The assumption of Normality is unlikely to matter too much in a large dataset like this. Given that the assumptions of linearity and heteroscedasticity appear at least plausible, we should consider our estimates trustworthy. However, just to be safe I’m going to refit the model, this time only using MSAs where at least 10 people participated in the survey. With very small MSAs, we have so little data on bias and liberalism that we might not want to trust our results.
Model 1 | |
---|---|
(Intercept) | 0.20*** |
(0.01) | |
liberal | -0.09*** |
(0.01) | |
R2 | 0.25 |
Adj. R2 | 0.24 |
Num. obs. | 400 |
***p < 0.001; **p < 0.01; *p < 0.05 |
Although the fitted model is different after removing those small MSAs, our conclusion that more liberal MSAs tend to have lower bias against trans people remains unchanged.
At this point, it might be interesting to look at individual residuals to find places with unusually high or low levels of implicit bias. I’ve picked out all the Massachusetts MSAs in red. Notice that Worcester, a slightly liberal MSA, has a mean IAT which is about 0.08 higher than expected. It’s not an unusually high IAT, but it’s a little higher than we would have predicted give Worcester’s political leanings. In contrast, the non-metro MA MSA is less liberal than Worcester, but has a much lower mean IAT score. In fact the mean IAT in that MSA is about 0.20 lower than we predicted. Feel free to find other MSAs, and R users, you can edit the code to highlight the MSAs that interest you.
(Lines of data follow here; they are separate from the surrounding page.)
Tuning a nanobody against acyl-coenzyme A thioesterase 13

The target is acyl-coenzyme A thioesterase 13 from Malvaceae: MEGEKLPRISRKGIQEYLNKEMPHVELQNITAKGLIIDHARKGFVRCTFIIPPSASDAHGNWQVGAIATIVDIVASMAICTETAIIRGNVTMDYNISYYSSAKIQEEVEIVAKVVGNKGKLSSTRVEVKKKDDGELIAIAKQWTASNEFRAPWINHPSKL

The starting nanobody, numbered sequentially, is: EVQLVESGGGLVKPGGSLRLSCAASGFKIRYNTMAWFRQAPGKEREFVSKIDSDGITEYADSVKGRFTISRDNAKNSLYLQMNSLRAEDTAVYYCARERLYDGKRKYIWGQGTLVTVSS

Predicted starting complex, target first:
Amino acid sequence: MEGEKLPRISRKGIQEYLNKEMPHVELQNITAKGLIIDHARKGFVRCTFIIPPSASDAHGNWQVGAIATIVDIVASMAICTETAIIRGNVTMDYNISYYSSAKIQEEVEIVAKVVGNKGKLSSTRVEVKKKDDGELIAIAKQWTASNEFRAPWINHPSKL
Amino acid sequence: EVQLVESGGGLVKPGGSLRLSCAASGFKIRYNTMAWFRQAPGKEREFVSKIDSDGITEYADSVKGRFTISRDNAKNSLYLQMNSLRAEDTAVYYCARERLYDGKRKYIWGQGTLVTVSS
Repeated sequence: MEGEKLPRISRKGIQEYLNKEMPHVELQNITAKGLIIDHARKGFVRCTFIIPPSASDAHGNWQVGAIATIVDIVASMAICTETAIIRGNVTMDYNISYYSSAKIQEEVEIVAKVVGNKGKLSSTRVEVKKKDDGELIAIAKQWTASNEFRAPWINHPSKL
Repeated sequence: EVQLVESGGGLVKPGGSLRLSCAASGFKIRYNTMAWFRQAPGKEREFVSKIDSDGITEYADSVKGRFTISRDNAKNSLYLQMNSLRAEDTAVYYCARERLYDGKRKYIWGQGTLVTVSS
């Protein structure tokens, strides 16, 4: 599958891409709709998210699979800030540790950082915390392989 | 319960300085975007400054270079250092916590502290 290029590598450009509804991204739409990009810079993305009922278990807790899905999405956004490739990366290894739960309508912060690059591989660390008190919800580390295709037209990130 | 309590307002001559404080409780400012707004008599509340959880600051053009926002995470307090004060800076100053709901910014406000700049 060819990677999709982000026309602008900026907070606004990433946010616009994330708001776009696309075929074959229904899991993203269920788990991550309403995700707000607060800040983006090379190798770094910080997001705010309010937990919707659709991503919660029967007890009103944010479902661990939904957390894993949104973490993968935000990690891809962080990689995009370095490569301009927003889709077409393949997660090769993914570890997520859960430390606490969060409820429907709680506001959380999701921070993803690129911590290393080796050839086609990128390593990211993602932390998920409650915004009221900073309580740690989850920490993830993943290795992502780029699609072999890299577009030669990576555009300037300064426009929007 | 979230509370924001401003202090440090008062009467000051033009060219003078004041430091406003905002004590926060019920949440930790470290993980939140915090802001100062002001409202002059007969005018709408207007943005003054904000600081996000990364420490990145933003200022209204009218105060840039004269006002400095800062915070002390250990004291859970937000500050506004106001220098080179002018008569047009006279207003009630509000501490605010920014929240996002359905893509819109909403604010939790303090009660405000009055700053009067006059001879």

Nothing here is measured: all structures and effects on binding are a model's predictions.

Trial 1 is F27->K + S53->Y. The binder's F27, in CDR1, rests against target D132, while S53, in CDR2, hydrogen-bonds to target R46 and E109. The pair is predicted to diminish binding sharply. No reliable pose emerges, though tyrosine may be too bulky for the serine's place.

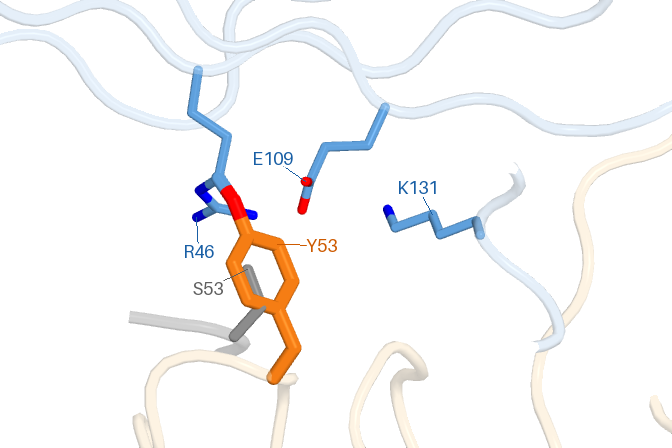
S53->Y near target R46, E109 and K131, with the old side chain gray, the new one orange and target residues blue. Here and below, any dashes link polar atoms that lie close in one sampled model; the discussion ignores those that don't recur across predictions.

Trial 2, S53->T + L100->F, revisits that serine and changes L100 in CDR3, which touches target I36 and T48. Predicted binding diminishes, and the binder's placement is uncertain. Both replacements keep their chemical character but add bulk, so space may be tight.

There are a LOT of limitations here. First, as I mentioned earlier, it’s not really clear that we should be looking at this at the MSA level, I did that just to make the residual analysis more interesting. Second, we only have a very rough estimate of the mean liberalism and IAT score in each MSA; some of them only have a single participant which means that we’re basing our estimate of the mean in those MSAs based on what one person put. This is an even bigger issue given how much measurement error is inherent in IAT scores; these are very noisy estimates. We should also note that political affiliation is self-reported. Two people who both call themselves moderate might have very different standards for what that means. And, of course, political beliefs are complex and hard to reduce to a single dimension. Another really important thing to remember is that we’re basing our inferences on people who chose to participate in the IAT. It’s possible that, e.g., there are lots of conservative Americans with extremely low implicit bias who simply didn’t participate in the research by Project Implicit. And finally, as I mention in almost all of these, we can’t draw causal inferences here. These data give us no reason to think that a person’s/MSA’s political leanings impact their implicit bias. Again, this is something we always want to keep in mind, it’s not unique to this analysis, but it’s really important to remember.